Dame Ngāneko Kaihau Minhinnick (15 August 1939 – 15 June 2017) was a New Zealand Māori leader.

==Biography==
Born on 15 August 1939 of Ngāti Te Ata descent, Minhinnick grew up in Waiuku and was one of 15 children. From an early age she was chosen by her people as a future leader, attending Māori Land Court hearings from the age of 11, and becoming kaitiaki of Tāhuna Marae when she was 19 years old. She had married her husband, Eden Minhinnick, when she was 16.

Minhinnick was named the New Zealand Māori Council's young woman of the year in 1970, recognising her involvement in community affairs as a justice of the peace, Māori language interpreter, and teacher of Māori language at night classes.

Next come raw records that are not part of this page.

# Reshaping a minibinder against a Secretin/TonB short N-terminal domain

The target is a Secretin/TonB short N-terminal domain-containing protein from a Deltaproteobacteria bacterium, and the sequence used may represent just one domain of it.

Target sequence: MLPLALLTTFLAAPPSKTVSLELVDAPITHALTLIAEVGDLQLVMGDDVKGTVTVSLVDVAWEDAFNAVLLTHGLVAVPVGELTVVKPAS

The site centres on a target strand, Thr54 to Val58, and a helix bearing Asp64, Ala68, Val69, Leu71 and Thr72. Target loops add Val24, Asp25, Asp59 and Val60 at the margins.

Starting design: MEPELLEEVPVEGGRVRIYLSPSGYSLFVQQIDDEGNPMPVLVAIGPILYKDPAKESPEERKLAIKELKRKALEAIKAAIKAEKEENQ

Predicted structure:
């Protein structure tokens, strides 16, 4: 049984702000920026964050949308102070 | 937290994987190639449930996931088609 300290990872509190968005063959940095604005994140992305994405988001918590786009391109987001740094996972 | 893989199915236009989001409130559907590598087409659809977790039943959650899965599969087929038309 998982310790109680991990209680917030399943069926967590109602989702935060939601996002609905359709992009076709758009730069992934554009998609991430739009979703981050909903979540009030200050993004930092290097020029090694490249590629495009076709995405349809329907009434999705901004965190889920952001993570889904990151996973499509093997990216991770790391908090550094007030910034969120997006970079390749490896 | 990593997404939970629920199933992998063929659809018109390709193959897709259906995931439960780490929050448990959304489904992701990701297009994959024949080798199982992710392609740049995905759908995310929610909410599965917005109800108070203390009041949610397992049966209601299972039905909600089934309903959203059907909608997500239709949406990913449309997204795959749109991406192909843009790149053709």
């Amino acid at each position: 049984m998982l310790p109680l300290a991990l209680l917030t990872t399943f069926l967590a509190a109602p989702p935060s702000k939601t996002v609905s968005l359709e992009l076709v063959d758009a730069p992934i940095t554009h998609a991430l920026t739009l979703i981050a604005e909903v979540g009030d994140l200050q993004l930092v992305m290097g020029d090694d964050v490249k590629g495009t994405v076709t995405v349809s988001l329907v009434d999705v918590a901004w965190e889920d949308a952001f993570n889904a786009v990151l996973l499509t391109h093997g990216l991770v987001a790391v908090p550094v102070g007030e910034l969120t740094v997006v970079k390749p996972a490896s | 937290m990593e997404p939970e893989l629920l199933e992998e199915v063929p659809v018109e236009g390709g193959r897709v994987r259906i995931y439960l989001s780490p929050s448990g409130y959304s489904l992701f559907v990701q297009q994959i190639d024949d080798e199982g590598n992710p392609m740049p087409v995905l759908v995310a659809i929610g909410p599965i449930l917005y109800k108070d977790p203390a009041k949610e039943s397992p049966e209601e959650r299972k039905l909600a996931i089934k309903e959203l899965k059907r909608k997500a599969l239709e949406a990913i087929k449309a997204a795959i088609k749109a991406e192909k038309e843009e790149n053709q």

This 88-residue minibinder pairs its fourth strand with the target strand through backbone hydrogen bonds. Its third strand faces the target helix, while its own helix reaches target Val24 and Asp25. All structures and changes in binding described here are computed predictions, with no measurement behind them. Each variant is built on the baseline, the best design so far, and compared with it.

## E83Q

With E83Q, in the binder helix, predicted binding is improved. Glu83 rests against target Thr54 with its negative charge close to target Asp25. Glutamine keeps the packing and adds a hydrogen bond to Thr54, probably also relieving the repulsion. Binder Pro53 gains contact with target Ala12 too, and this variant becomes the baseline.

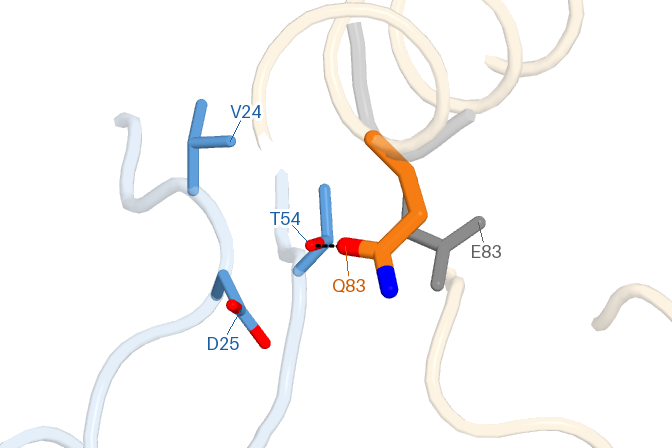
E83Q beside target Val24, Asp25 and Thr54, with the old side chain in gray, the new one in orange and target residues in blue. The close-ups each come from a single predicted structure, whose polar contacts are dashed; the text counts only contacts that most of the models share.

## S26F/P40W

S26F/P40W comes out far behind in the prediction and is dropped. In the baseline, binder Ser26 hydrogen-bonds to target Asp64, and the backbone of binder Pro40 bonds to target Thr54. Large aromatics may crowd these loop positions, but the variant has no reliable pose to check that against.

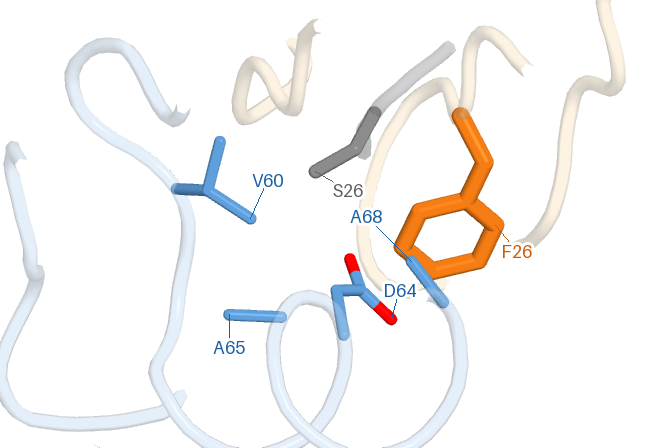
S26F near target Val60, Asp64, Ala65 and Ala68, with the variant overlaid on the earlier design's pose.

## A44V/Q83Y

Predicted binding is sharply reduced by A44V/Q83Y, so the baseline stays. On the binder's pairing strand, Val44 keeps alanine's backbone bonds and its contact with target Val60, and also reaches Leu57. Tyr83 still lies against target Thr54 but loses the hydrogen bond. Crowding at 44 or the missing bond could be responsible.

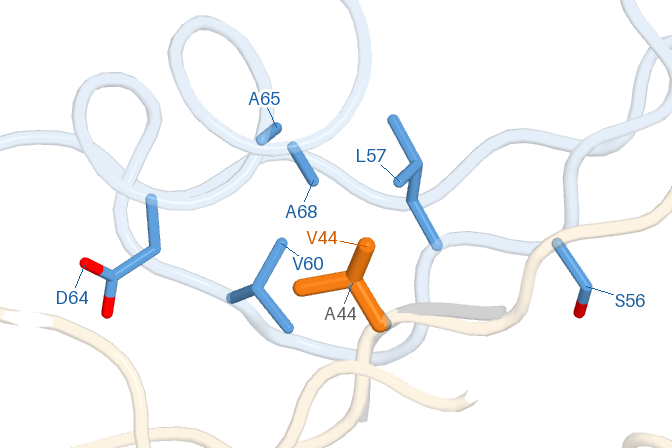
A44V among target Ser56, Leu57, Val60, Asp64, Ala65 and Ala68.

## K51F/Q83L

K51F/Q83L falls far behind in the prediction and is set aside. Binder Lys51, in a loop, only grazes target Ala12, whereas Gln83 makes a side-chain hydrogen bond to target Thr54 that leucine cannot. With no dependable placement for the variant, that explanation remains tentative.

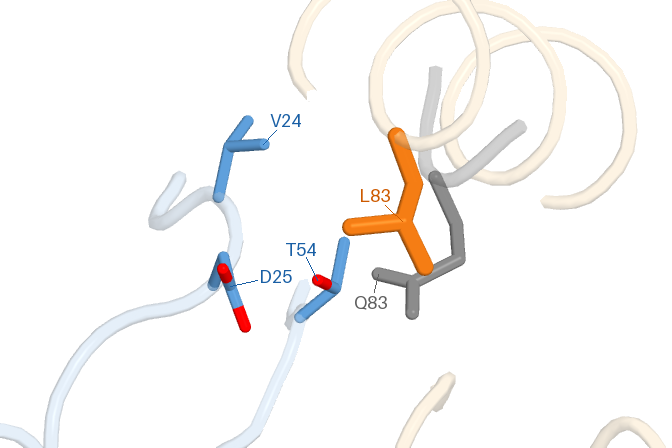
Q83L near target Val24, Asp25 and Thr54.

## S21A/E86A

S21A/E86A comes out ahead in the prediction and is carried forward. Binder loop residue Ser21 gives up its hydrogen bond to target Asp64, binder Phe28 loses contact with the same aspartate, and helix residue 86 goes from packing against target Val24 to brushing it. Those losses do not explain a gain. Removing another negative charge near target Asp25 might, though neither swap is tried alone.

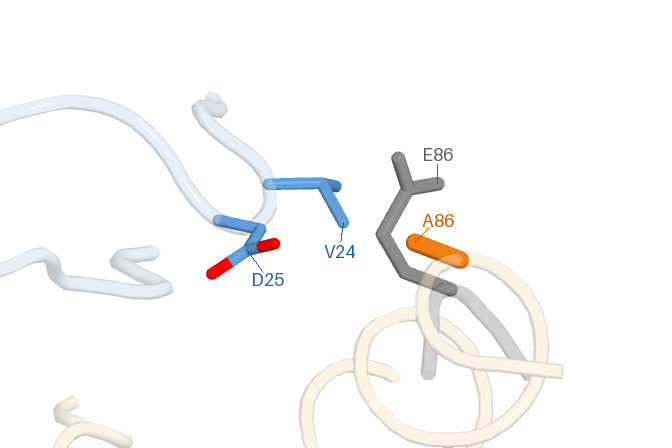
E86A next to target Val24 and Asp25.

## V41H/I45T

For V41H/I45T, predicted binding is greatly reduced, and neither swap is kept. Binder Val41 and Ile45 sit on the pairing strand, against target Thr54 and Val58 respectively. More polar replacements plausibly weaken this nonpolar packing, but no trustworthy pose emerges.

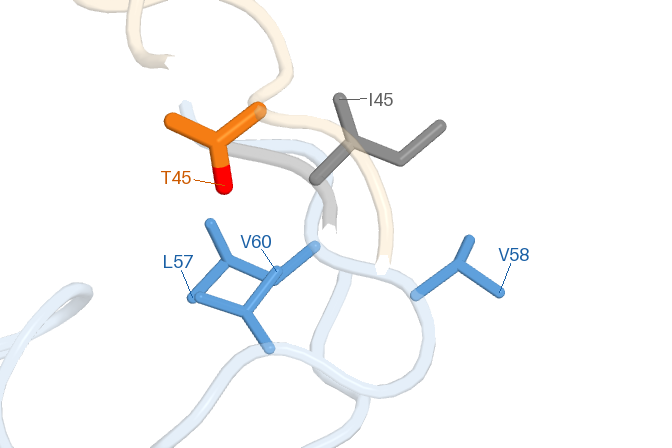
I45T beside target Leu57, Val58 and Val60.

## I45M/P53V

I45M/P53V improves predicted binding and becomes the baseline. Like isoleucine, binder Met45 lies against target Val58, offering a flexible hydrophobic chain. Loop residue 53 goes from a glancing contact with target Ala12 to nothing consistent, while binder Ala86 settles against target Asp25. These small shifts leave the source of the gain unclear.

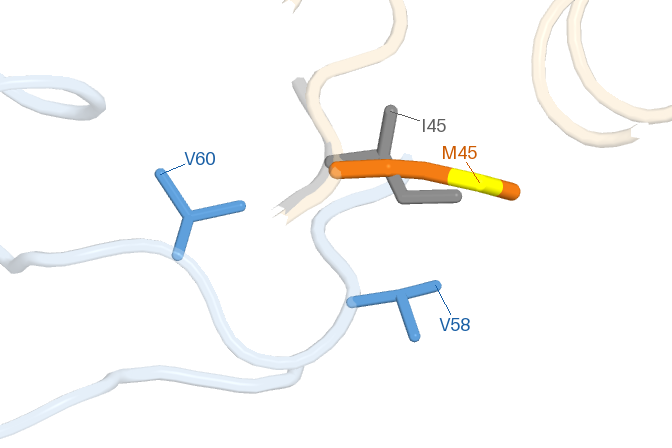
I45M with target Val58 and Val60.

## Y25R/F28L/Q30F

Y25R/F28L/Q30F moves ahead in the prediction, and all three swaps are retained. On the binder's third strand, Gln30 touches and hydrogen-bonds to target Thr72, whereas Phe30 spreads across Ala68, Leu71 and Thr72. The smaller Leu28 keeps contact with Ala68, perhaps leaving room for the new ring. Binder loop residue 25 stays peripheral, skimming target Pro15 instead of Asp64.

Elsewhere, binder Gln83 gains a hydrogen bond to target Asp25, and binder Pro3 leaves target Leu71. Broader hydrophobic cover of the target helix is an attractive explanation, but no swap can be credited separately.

In 1985, Minhinnick was one of the leaders of the Manukau Harbour Claim concerning pollution of the harbour to the Waitangi Tribunal. The tribunal's report, and Minhinnick's subsequent submissions to the government, were factors in the development of the Resource Management Act 1991. She represented her iwi at the United Nations Human Rights Council in 1988, and invited a United Nations special rapporteur to Tāhuna Marae. She also sat on the Auckland Regional Council.

In the 2013 Queen's Birthday Honours, Minhinnick was appointed a Dame Companion of the New Zealand Order of Merit for services to Māori and conservation. Her investiture was at Government House in Wellington on 5 September 2013.

Minhinnick died on 15 June 2017, and her tangihanga (a traditional Māori funeral rite) was held at Tāhuna Marae.